Bill payment and collection should be automated utilizing ACH payments, rather than checks and credit cards. We are in a digital world of banking. This is done through education of your administrative team and clients. It requires an upfront conversation with your clients and inclusion in the terms of your engagement letter.

2. What services do we need to provide our clients in order to increase revenues 10 times from our top 25 clients?

Package and price multiple services from all service categories (compliance, performance and strategic). This also occurs when you have upfront conversations with clients allowing them to select services from a menu of items. Payment terms should be designed so you have no work in process and accounts receivable.

3. How do we improve retention and attraction of top talent?

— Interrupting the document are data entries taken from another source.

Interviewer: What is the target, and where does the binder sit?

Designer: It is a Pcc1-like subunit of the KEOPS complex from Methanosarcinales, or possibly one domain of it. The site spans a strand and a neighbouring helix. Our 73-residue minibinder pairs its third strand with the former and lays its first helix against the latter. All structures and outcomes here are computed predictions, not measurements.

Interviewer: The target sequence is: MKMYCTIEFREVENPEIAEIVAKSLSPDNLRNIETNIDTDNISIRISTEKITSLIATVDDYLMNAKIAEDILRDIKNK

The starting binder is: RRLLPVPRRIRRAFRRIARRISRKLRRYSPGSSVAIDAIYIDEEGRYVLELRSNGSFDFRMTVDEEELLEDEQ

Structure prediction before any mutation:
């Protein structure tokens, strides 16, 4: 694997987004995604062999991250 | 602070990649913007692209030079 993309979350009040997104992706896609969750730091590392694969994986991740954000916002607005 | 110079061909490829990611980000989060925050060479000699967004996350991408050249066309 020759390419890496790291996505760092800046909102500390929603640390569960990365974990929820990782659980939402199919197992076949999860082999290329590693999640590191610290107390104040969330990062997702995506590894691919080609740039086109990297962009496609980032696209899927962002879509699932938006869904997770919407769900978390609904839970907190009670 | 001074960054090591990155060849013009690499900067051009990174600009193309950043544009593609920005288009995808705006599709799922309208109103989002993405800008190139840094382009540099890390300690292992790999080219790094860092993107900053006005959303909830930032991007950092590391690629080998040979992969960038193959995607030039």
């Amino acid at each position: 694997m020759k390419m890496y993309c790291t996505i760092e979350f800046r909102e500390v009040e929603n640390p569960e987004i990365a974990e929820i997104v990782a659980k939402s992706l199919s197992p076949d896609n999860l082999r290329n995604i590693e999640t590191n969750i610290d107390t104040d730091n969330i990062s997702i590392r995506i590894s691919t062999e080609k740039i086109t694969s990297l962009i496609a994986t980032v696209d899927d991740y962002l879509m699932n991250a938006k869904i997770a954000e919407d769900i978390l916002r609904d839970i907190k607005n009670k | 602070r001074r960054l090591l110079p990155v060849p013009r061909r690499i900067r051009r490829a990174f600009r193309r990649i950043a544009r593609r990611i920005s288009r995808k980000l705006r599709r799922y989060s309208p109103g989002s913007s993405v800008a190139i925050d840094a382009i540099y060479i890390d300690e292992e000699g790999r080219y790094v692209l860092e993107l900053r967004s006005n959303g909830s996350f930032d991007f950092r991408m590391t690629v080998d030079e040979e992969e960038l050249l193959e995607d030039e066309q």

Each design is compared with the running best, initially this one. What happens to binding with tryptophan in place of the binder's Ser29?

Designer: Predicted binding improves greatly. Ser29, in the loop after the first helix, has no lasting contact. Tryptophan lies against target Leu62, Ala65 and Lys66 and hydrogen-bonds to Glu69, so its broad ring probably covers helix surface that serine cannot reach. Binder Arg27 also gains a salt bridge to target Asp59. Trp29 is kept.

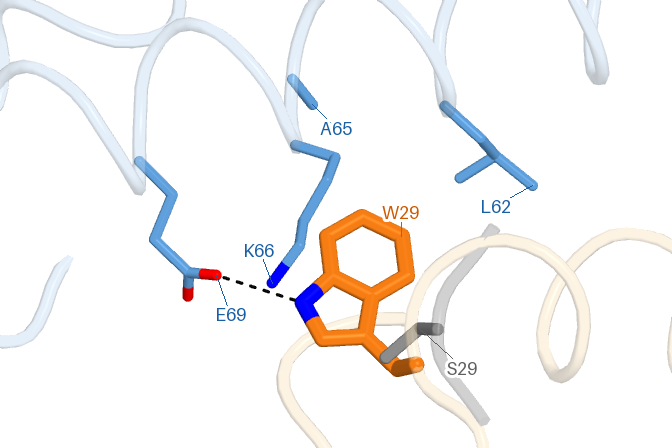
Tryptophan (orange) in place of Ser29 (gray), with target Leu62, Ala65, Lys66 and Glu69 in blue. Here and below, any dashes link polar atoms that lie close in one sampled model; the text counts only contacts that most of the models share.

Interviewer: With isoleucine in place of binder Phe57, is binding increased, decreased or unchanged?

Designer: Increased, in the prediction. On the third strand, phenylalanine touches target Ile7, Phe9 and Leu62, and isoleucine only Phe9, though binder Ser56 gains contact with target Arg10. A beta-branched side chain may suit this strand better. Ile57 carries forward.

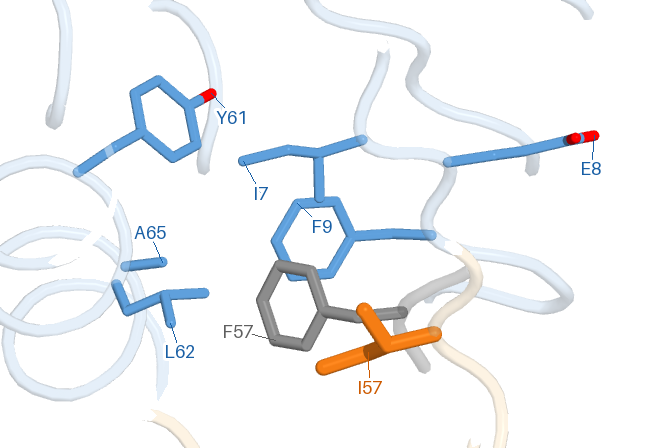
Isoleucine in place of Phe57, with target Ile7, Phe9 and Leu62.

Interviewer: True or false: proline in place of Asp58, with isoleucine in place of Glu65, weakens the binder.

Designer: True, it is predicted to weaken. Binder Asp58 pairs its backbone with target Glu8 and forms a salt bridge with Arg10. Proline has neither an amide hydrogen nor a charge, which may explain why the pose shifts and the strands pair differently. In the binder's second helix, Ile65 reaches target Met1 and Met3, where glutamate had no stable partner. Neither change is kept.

Learn your unique abilities and those of your team members. By doing so you will be more productive, reduce burnout and be happier. Everyone has unique abilities, yet too often in firms people are placed in areas of responsibility that do not match their unique abilities. Services from the three service levels (compliance, performance and strategic) require a team approach and different skills. The tool we utilize is the Kolbe Index and the use of a synergy report. It will also improve communication within your firm as it defines how people like to communicate.

4. How do we reduce cycle time to seven days or less?

Project management and workflow related to tax return preparation should be evaluated. The process should be more important than the people performing the process. (This same thinking can apply to multiple processes in your firm.) Evaluate the entire process, from gathering the information, scheduling, preparation, review, delivery and billing. Apply the principles of Six Sigma (define the system, measure key aspects, analyze the data to determine cause and effect, improve processes and control processes). You will probably find that you have steps and loops in your processes that create backlogs or are no longer relevant. Utilize someone from outside the process to evaluate the process in order to reduce justification and resistance to change.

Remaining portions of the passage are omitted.